Vicino a Brecht nelle intenzioni e nelle premesse, ma da lui molto distante nello stile, Horváth ha segnato il teatro del ‘900 con la sua critica sociale non meno corrosiva. Ödön von Horváth (Fiume 1901 – Parigi 1938), drammaturgo e romanziere, apolide per vocazione e biografia, figlio di un diplomatico della piccola nobiltà ungherese, studiò germanistica e teatro a Monaco; nel 1933 si trasferì a Vienna, quindi nel 1938 a Parigi dove pochi mesi dopo morì in un incidente, schiacciato da un albero mentre usciva dal suo albergo.
Nei suoi drammi Horváth infuse nuovo impulso alla commedia popolare viennese della tradizione, costruendo opere dense di atmosfera con dialoghi chiari e stringenti.
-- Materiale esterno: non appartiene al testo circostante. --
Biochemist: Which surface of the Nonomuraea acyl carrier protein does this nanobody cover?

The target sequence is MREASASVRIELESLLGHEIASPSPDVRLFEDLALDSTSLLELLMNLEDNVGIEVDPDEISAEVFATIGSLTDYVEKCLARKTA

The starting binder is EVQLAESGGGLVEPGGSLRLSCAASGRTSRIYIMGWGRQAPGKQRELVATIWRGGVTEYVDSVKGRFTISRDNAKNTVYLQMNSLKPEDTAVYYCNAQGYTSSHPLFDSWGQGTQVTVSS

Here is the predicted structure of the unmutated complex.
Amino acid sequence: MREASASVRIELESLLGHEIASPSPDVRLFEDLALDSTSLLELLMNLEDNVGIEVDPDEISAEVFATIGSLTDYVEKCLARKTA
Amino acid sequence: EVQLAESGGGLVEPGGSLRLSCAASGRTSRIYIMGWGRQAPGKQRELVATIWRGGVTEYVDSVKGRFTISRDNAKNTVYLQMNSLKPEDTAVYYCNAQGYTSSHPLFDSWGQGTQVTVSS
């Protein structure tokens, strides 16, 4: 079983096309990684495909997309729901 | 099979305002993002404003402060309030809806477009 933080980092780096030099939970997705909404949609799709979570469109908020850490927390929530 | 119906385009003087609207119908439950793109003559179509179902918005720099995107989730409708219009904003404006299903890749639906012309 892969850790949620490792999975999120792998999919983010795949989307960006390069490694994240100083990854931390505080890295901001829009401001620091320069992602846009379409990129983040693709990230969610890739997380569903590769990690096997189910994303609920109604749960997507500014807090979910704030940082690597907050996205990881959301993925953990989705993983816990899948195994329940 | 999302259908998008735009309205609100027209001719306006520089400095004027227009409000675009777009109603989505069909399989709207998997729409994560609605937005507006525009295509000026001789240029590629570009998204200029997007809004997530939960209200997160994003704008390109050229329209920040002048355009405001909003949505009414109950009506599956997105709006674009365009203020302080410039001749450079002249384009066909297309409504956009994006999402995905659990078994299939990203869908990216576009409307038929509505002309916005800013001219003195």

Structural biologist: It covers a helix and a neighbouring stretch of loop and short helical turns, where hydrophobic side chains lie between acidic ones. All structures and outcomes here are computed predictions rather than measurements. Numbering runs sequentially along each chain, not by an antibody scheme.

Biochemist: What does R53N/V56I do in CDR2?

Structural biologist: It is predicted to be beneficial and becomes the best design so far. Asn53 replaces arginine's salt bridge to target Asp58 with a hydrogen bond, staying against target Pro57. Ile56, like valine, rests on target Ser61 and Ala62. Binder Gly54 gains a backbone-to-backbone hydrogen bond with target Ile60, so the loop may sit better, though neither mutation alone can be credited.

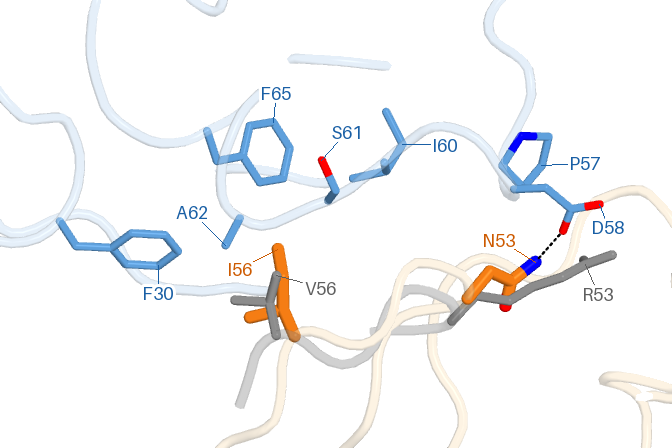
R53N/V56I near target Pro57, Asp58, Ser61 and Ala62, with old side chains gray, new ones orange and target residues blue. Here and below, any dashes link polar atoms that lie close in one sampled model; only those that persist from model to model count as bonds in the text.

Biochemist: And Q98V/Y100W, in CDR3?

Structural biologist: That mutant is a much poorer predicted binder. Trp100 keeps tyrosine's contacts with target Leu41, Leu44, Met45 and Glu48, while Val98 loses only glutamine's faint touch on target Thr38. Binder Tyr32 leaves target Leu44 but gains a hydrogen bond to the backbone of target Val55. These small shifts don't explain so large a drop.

Considerato l’ultimo rappresentante del teatro viennese, riuscendo a essere al tempo stesso popolare e raffinato, Horváth conduce il pubblico attraverso il contrasto tra le aspirazioni della gente comune e la brutale realtà di una società in fase di disgregazione (il contesto storico in cui sono ambientati i drammi è l’avvento del nazismo), rappresentando la corruzione dei valori culturali e morali, politici e etici, attraverso i cliché del linguaggio e i luoghi comuni dell’epoca.
Il kitsch come lo intendiamo oggi nasce in questo periodo in seno alla nuova piccola borghesia e Horváth ne fa subito un elemento stilistico pregnante, avvolgendo le vicende atroci, turpi e agghiaccianti, in un’atmosfera leggera, da operetta o birreria, appiccicosa di melensa sentimentalità e bruciante di rancore sociale, feroce ipocrisia, primi sentori di un fascismo dilagante, l’alba di un nazismo che devasterà la coscienza civile europea e mondiale.
Primo meccanismo teatrale delle commedie di Horváth sono i riti collettivi del popolino: il picnic nei boschi, l’«Oktoberfest» a Monaco, la «notte all’italiana», gli innocenti passatempi della gente semplice, capaci di illuminare l’orrore emergente dello scontro sociale. Oggi, la precisione e la chiaroveggenza di queste terribili commedie, ballate di morte in cui i personaggi si alternano con leggerezza e musicalità, pronunciando frasi fatte atroci e compiendo atti agghiaccianti, consacrano Horváth fra i classici come uno degli intellettuali del passato più illuminanti rispetto alla stupidità e volgarità umane, senza tempo. Storie del bosco viennese è del 1931, Fede, amore, speranza del 1936 e Gioventù senza Dio del 1938.